More generally, clustering methods are not very robust to perturbations in the data.
How to choose \(K\)
\(K\) is a hyperparameter we must choose before running the algorithm. One common approach is the elbow method: fit \(K\)-means for a range of \(K\) values and plot the total within-cluster variation (WCSS) against \(K\). The total variation will always decrease as \(K\) increases, but the gains become smaller after the “true” number of clusters is reached. The elbow in the curve, where the rate of decrease flattens, suggests a reasonable value of \(K\).
The elbow at \(K = 3\) suggests three foraging strategies is a sensible grouping. Note that the elbow can sometimes be ambiguous. Choosing \(K\) also depends on what is practically meaningful or interpretable in the applied context.
Additionally, we may look for the number of clusters that provides the most useful or actionable solution for the scientific question at hand.
Interpreting results
Clusters will always be found: the algorithm is designed to partition observations regardless of whether true subgroups exist. Clustering with different parameter choices —different \(K\), different initializations— will produce variable results. The output should not be taken as absolute truth about the dataset, but rather as a starting point for generating hypotheses and guiding further study.

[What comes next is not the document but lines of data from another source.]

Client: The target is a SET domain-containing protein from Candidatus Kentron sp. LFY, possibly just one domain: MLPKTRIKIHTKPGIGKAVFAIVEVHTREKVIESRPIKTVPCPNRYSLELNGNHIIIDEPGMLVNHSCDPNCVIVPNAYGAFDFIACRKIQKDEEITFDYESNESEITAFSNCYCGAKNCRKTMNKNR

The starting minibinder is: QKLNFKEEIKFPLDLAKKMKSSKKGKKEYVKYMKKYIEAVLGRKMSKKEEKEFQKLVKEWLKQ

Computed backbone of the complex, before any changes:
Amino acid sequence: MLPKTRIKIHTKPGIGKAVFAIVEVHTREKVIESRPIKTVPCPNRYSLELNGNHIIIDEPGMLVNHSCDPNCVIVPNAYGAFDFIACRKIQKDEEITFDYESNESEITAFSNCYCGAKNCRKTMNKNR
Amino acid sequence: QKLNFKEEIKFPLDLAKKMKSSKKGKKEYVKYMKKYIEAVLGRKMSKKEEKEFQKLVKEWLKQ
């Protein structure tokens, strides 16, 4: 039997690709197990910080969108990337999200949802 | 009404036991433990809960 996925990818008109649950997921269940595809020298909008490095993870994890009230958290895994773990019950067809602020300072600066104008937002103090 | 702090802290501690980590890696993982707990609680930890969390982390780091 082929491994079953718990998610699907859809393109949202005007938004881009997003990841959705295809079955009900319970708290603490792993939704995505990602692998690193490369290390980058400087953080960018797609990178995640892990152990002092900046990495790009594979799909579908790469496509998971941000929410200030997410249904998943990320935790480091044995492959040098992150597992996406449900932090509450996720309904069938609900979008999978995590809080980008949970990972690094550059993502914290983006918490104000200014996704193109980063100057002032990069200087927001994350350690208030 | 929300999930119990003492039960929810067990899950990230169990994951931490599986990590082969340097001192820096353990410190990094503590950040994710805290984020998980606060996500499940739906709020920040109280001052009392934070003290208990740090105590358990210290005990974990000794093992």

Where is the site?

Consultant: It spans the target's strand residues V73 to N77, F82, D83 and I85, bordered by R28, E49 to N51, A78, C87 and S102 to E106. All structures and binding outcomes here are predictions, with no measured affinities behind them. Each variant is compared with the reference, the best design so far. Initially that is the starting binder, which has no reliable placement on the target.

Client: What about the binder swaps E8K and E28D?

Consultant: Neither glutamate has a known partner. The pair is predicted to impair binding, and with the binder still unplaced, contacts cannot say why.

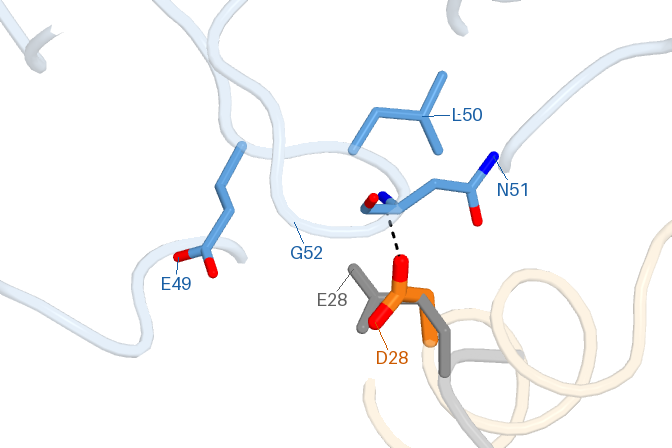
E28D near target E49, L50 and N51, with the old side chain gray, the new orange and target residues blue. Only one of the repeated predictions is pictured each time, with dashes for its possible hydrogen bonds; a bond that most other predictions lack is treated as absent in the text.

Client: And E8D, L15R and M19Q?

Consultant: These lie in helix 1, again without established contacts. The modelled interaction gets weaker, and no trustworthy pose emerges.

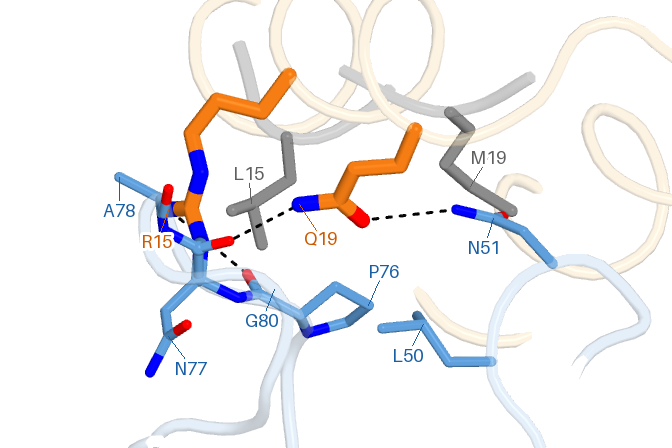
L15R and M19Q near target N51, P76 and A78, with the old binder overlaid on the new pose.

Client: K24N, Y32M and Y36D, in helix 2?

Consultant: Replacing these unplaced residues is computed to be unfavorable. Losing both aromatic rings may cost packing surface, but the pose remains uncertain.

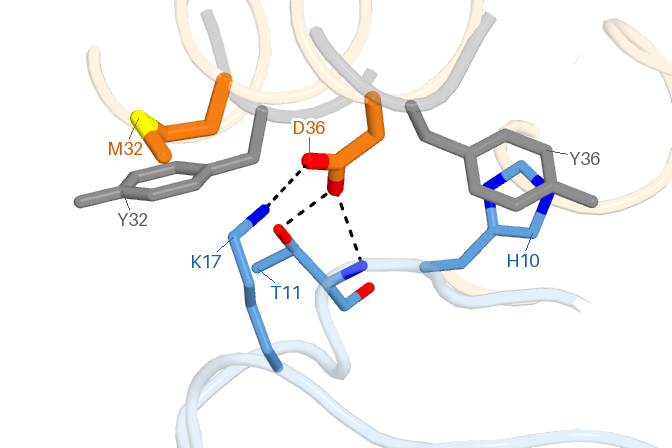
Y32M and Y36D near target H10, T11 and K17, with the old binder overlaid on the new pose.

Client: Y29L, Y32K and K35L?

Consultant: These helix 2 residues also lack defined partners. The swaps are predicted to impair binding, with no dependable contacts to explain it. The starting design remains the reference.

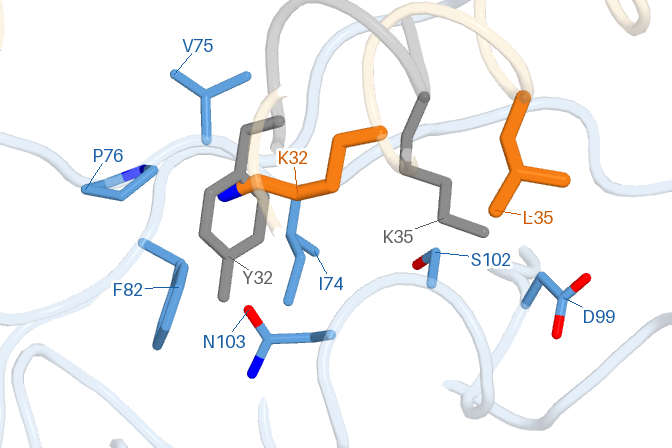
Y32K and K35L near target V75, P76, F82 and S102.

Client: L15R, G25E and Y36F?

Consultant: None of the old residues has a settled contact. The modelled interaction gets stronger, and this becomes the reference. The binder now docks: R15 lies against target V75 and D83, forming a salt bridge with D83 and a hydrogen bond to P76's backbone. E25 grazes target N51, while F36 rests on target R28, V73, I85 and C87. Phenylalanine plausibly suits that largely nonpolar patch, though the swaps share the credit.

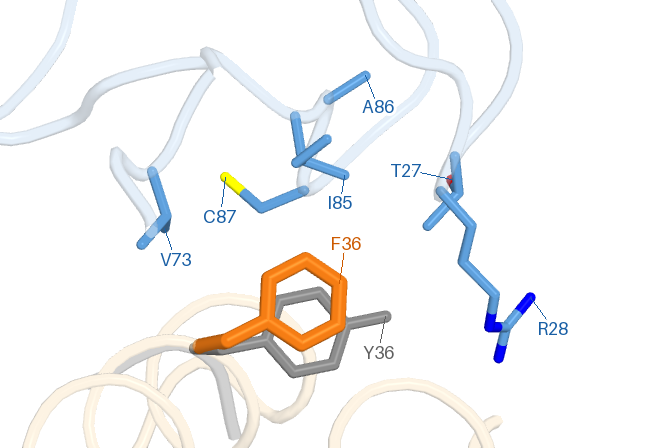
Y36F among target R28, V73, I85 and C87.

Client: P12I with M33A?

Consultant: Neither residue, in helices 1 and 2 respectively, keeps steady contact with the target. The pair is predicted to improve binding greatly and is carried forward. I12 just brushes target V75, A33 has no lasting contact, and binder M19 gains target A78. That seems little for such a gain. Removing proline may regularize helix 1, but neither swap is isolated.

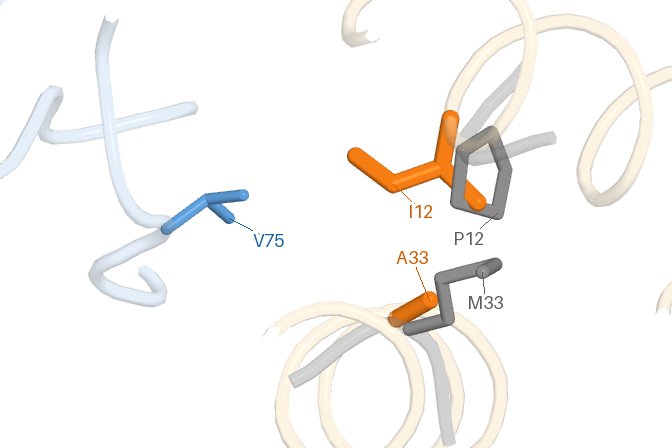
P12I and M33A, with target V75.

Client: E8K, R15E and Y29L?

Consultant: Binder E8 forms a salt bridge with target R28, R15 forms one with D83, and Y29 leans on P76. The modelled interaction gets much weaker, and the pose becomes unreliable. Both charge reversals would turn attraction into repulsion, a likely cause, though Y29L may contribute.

In Amanda’s case, the clusters may well correspond to real foraging strategies, but they could also reflect individual variation, seasonal patterns, or artifacts of data collection. The clusters are an invitation to investigate further, not a definitive answer!
References
James, Gareth, Daniela Witten, Trevor Hastie, Robert Tibshirani, and Jonathan E. Taylor. 2023. An Introduction to Statistical Learning: With Applications in Python. Springer Texts in Statistics. Cham: Springer.